#### Material for this exercise ####
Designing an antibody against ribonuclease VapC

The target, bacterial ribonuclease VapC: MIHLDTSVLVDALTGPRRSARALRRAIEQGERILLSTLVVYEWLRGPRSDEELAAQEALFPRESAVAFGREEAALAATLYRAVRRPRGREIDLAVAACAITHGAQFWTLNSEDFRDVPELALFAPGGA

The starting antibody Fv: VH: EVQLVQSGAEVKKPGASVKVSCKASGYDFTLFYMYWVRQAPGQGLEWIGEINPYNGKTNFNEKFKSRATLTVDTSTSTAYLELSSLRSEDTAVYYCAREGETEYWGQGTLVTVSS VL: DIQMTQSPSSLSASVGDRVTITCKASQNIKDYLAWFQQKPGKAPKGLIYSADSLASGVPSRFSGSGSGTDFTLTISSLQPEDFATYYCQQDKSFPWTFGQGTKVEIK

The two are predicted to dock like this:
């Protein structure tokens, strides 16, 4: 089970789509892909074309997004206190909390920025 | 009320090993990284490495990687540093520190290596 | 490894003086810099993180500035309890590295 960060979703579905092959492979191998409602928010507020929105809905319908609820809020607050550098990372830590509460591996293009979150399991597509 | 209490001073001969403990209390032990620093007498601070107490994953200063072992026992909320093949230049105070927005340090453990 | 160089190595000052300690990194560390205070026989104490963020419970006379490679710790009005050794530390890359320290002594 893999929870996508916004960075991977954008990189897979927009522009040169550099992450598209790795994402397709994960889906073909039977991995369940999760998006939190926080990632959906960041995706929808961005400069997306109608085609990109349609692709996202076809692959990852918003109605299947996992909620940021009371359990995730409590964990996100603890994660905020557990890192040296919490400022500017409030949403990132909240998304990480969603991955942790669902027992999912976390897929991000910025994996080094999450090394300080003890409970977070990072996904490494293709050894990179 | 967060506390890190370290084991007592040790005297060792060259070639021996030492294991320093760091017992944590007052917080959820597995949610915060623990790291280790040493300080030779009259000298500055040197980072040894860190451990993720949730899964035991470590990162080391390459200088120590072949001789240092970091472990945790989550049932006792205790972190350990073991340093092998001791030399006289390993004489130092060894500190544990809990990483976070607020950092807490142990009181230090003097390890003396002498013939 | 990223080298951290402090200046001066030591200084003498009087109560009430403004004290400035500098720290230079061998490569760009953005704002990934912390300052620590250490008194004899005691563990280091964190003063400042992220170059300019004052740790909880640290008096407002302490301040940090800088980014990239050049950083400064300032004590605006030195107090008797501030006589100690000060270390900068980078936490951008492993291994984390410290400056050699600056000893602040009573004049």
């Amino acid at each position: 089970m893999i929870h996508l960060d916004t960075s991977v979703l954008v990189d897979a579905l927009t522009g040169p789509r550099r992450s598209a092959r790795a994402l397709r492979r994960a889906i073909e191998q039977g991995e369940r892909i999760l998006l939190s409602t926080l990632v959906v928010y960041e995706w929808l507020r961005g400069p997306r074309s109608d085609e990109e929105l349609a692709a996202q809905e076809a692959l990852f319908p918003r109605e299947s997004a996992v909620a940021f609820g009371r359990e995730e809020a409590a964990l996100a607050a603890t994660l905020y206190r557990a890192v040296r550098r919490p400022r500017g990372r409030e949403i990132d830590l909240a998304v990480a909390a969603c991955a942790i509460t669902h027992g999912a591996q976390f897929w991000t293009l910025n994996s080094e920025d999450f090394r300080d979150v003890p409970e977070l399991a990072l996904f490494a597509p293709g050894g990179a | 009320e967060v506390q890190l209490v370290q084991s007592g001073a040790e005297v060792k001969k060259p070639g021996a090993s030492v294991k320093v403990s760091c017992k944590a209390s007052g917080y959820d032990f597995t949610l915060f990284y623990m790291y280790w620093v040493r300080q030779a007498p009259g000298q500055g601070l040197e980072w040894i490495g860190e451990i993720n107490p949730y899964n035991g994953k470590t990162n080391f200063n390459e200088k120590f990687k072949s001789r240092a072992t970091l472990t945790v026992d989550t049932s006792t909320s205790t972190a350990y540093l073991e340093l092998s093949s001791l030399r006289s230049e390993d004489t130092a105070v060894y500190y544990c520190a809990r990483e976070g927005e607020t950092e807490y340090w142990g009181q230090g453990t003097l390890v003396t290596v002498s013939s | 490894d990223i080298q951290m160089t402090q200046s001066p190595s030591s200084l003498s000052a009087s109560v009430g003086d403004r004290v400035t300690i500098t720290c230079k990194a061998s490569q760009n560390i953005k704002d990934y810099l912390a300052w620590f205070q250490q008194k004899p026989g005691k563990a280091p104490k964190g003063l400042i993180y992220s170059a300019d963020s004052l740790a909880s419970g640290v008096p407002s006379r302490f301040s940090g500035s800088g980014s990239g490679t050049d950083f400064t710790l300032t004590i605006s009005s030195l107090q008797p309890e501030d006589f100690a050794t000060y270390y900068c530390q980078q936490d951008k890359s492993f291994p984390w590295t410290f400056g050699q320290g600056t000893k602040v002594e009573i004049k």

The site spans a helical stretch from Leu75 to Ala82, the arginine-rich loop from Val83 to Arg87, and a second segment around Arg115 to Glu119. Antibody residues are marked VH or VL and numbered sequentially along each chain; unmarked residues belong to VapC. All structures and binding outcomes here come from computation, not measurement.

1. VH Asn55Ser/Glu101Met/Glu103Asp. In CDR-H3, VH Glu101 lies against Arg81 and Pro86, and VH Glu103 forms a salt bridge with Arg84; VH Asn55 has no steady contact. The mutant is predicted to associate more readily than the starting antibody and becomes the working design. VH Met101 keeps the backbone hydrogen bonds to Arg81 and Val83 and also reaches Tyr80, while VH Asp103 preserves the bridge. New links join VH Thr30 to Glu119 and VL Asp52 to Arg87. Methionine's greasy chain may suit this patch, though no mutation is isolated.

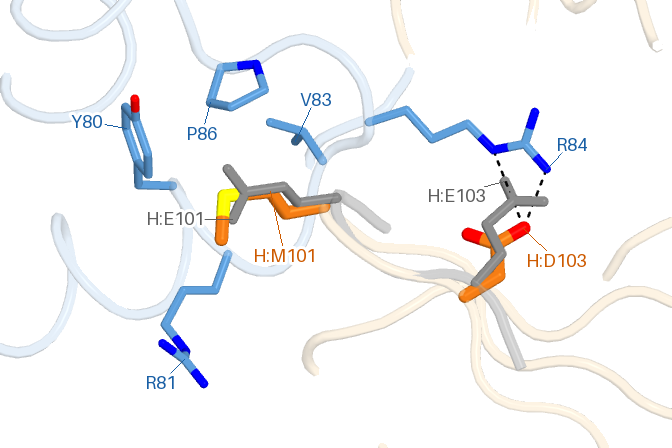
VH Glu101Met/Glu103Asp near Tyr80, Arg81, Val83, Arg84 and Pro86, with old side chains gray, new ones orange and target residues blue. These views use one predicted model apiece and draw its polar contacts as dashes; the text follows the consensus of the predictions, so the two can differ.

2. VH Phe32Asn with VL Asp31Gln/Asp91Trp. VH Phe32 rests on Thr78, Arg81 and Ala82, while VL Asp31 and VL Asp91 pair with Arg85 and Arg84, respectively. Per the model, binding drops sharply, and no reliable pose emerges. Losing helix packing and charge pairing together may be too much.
####
- Requirement
Nothing outside the span should appear: transcribe the lines from the one containing "VH Glu101Met/Glu103Asp near" through the last line of the records.

- Problem solution
VH Glu101Met/Glu103Asp near Tyr80, Arg81, Val83, Arg84 and Pro86, with old side chains gray, new ones orange and target residues blue. These views use one predicted model apiece and draw its polar contacts as dashes; the text follows the consensus of the predictions, so the two can differ.

2. VH Phe32Asn with VL Asp31Gln/Asp91Trp. VH Phe32 rests on Thr78, Arg81 and Ala82, while VL Asp31 and VL Asp91 pair with Arg85 and Arg84, respectively. Per the model, binding drops sharply, and no reliable pose emerges. Losing helix packing and charge pairing together may be too much.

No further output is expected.